Source data ->
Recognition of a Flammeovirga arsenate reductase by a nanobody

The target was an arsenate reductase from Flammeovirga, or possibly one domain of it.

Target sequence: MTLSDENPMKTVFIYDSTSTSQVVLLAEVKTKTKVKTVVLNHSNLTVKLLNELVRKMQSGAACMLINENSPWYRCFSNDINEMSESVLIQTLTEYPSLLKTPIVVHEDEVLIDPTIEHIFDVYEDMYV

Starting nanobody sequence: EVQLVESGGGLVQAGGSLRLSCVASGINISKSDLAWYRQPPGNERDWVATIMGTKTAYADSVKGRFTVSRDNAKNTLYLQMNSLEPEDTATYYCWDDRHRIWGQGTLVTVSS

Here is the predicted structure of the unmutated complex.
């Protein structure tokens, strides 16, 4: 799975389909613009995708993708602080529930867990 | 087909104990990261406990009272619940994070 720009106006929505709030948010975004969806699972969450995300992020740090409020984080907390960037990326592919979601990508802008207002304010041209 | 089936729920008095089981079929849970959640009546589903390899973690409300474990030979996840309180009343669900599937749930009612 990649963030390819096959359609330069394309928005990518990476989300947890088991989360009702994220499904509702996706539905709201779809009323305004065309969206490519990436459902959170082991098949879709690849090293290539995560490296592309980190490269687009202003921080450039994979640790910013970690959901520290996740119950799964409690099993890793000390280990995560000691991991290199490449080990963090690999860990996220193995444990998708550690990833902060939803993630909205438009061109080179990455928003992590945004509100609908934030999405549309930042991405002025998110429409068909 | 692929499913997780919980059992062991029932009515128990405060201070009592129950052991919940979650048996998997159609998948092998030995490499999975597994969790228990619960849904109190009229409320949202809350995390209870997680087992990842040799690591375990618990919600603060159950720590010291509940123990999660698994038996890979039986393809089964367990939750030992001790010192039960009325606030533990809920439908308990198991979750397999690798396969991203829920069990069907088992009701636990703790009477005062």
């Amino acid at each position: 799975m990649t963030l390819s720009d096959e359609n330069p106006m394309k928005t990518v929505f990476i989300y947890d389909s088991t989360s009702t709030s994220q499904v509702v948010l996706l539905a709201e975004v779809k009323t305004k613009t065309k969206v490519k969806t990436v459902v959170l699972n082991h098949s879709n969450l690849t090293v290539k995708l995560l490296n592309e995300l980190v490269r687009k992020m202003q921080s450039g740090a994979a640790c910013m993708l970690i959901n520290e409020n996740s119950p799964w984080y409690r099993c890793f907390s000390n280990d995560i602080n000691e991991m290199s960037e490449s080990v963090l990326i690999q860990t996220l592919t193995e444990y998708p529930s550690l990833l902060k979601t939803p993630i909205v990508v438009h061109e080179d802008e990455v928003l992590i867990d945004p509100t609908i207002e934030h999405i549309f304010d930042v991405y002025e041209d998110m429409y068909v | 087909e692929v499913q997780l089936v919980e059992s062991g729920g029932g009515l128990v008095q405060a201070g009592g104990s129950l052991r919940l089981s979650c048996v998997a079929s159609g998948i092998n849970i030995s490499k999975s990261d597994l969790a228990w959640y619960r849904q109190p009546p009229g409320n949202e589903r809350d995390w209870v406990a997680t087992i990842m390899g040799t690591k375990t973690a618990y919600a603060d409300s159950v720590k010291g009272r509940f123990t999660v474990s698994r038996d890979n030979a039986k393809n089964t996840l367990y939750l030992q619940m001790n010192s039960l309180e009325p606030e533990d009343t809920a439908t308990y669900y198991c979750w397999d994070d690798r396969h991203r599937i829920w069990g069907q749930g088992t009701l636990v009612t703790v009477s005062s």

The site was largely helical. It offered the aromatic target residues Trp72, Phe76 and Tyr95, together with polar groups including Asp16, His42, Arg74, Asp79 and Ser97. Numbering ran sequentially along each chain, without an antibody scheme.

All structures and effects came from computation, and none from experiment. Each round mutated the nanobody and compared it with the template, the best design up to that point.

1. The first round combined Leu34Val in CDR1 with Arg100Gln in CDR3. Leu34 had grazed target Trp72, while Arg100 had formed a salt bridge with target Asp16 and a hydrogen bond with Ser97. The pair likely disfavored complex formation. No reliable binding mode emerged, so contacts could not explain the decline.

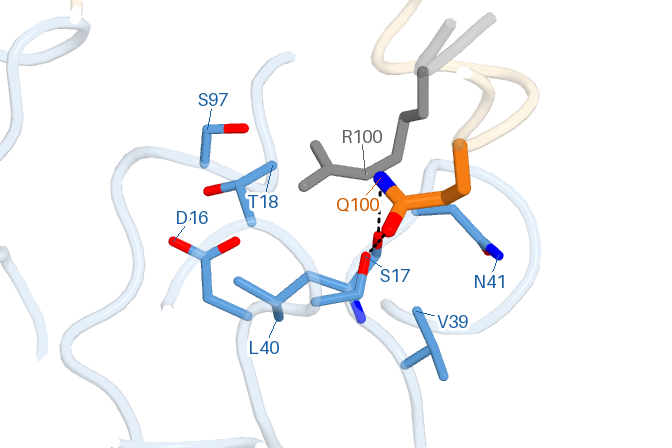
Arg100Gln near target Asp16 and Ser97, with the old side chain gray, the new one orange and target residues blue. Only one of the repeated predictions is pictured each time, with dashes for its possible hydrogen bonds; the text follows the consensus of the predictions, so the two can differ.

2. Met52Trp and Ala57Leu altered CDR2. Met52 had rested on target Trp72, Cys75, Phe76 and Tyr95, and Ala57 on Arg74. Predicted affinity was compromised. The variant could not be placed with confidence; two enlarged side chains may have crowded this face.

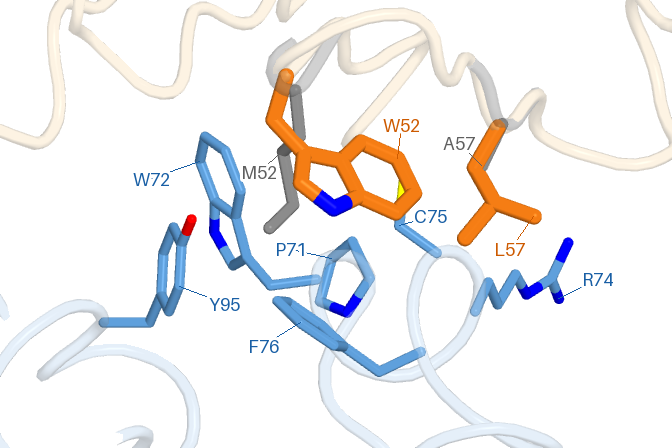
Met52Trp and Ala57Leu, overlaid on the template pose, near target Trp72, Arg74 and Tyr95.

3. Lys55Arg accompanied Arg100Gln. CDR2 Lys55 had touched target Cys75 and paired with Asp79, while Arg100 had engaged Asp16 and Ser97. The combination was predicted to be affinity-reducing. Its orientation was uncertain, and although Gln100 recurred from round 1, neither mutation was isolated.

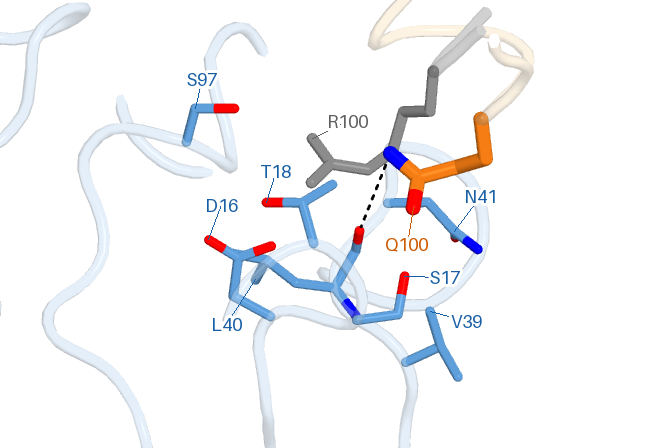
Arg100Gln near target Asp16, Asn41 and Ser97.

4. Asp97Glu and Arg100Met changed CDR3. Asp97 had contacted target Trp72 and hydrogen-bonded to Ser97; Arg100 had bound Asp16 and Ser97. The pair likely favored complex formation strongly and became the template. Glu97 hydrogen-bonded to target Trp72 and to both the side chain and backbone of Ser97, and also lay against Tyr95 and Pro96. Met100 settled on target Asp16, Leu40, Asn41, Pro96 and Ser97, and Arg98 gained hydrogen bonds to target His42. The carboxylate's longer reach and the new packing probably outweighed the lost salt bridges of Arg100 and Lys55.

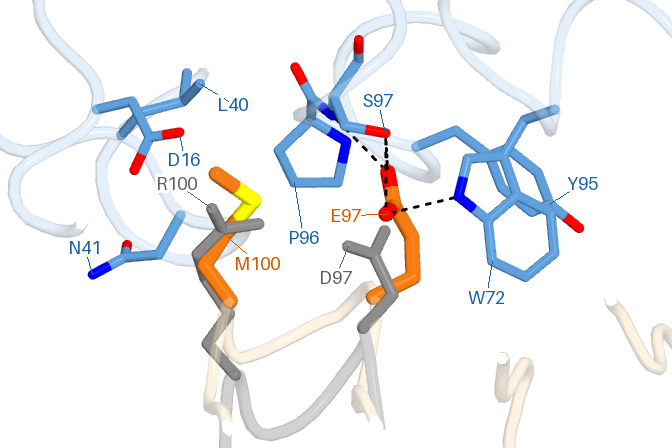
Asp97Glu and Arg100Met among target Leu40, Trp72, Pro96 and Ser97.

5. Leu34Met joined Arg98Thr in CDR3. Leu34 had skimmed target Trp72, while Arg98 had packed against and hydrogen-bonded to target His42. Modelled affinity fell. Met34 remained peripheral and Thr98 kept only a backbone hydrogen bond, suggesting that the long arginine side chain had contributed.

ACTIVITY -> From the data above, copy each line that holds "arsenate".

YOUR RESPONSE ->
Recognition of a Flammeovirga arsenate reductase by a nanobody
The target was an arsenate reductase from Flammeovirga, or possibly one domain of it.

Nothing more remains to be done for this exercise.